Damn it. It had been six fucking months. He ought to be used to this by now. Six months without her. Why wasn’t he over it? Over her? They’d only been together a year, and he’d spent more than half that time just trying to get it to where she wouldn’t bolt if he so much as came within two feet of her.
And yet, here he was, in knots, because he’d heard her name.
Shay …
Closing his eyes, he leaned back in the chair. “Why in the hell are you telling me this?” He opened his eyes to meet her gaze. “You can … wait. You’re not working today.”
“Nope.” She smiled at him serenely. “I told you I needed the day off to help out a friend … Shay.”
“Yeah? Then what are you doing in here?” He tried to focus on the paperwork in front of him, but he couldn’t. Lorna kept staring at him and he knew she’d wait him out. Leaning back, he crossed his arms over his chest and studied her face. “What do you want, Lorna?”
“I want you to go out there. Talk to her.”
He scrubbed a hand over his face. “It’s done, Lorna. Over. Done.”
“Liar.” Her golden eyes, so like his own, focused on his face. “You can’t hide in here forever.”
Wanna bet? he thought sourly. No point in chasing after what he couldn’t have, he figured. He’d spent so much time doing just that. It had taken him a year just to get her to relax around him, months to get her to go out with him, and they’d had one year together … and now? Nothing. There was just nothing. He wasn’t getting his heart thrown back at him again.
“I’m not hiding—I’m working,” he pointed out, gesturing to the mess of orders, invoices, and bills that littered his desk. “Becca can check her out. That’s why she’s here—to work with customers.”

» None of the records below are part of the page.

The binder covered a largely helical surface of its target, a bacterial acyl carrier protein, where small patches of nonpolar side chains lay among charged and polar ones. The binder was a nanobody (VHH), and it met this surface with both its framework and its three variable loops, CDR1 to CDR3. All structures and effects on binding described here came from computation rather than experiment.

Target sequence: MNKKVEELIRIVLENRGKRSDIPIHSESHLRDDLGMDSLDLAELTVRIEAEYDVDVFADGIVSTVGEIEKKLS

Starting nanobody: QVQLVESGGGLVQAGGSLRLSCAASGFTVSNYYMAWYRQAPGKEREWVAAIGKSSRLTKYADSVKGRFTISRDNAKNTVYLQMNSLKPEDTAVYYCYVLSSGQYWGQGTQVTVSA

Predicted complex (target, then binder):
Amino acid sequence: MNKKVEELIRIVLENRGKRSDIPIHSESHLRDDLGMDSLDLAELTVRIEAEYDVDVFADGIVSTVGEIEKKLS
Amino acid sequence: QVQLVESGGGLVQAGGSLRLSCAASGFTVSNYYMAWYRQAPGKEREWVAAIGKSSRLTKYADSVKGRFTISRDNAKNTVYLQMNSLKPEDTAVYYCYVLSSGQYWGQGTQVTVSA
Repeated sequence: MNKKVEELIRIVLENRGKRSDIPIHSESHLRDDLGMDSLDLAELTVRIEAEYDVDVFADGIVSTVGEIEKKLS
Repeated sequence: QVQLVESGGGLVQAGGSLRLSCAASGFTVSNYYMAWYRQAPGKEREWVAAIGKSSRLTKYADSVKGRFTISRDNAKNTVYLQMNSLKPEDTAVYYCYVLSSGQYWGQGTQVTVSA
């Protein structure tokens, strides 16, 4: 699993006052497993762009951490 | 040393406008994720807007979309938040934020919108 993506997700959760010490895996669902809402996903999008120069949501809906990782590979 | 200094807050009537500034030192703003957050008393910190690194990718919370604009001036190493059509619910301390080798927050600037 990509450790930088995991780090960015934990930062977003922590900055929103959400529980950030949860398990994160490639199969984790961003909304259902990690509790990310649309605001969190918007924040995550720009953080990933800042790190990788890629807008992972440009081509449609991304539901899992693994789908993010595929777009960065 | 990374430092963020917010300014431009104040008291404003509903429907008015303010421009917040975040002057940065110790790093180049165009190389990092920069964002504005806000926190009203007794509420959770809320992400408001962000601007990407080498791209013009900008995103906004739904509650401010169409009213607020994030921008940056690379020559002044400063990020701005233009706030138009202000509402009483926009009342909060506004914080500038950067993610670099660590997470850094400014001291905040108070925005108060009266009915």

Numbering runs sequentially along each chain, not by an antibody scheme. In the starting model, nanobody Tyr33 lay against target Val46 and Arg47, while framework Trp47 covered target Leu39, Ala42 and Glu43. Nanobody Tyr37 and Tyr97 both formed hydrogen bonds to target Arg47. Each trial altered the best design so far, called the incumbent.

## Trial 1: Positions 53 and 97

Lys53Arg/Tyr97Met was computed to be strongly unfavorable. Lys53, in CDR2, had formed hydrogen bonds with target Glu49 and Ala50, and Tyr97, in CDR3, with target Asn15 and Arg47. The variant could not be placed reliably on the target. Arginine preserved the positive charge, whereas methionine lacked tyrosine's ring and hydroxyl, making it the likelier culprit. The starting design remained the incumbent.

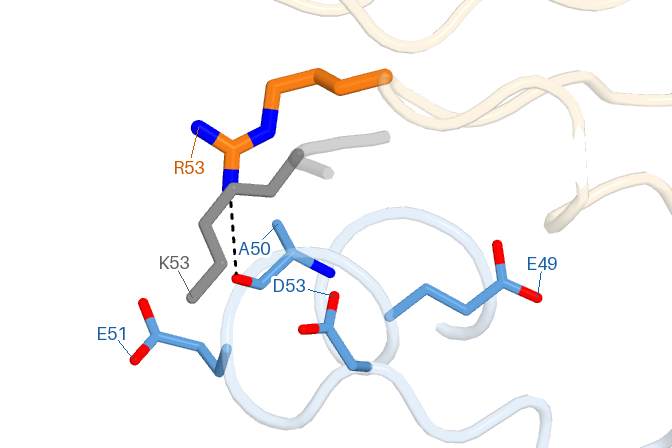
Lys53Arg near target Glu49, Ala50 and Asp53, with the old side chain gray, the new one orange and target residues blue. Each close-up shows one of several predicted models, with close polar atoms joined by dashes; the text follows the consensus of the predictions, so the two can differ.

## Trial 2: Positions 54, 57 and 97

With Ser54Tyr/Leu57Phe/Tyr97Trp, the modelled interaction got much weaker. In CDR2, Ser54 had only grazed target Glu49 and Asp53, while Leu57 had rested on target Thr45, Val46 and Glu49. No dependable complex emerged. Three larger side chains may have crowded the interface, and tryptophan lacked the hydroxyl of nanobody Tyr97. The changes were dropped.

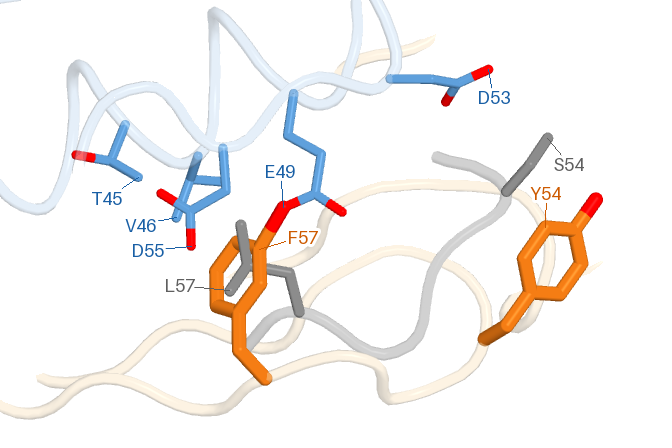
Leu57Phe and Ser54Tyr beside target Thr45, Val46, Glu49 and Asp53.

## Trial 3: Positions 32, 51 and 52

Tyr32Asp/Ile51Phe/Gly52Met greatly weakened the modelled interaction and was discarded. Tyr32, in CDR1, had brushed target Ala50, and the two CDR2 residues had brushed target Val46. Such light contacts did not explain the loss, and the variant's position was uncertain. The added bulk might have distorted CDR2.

“Stubborn bastard,” Lorna muttered, staring at him through narrowed eyes. It reminded him, disturbingly, of the same look their mother had given them once upon a time. “You do realize she just got out of the hospital, right? That wreck of hers was worse
than I thought. I talked to Mike. He tracked down one of the county boys who worked the accident. She could have died.”
A cold chill settled low in his gut and he looked away from the pile of work to stare at his sister. She could have died …
Yeah. He knew about the wreck, all right. Of course, nobody here in Earth’s End had learned about the wreck until several days after it had happened. Shay hadn’t called anybody. Hadn’t told anybody. Hadn’t told him. Yet even after he’d heard about it, he’d waited by the phone, for hours, for days, hoping she’d call him. But she never did. It served as just one more reminder how little she wanted or needed him in her life.
But …
Swallowing, he glanced up at his sister. “It was really that bad?” he asked gruffly. If it had been that bad, how could she have called him? Maybe she had needed him and she just couldn’t call—aw, hell.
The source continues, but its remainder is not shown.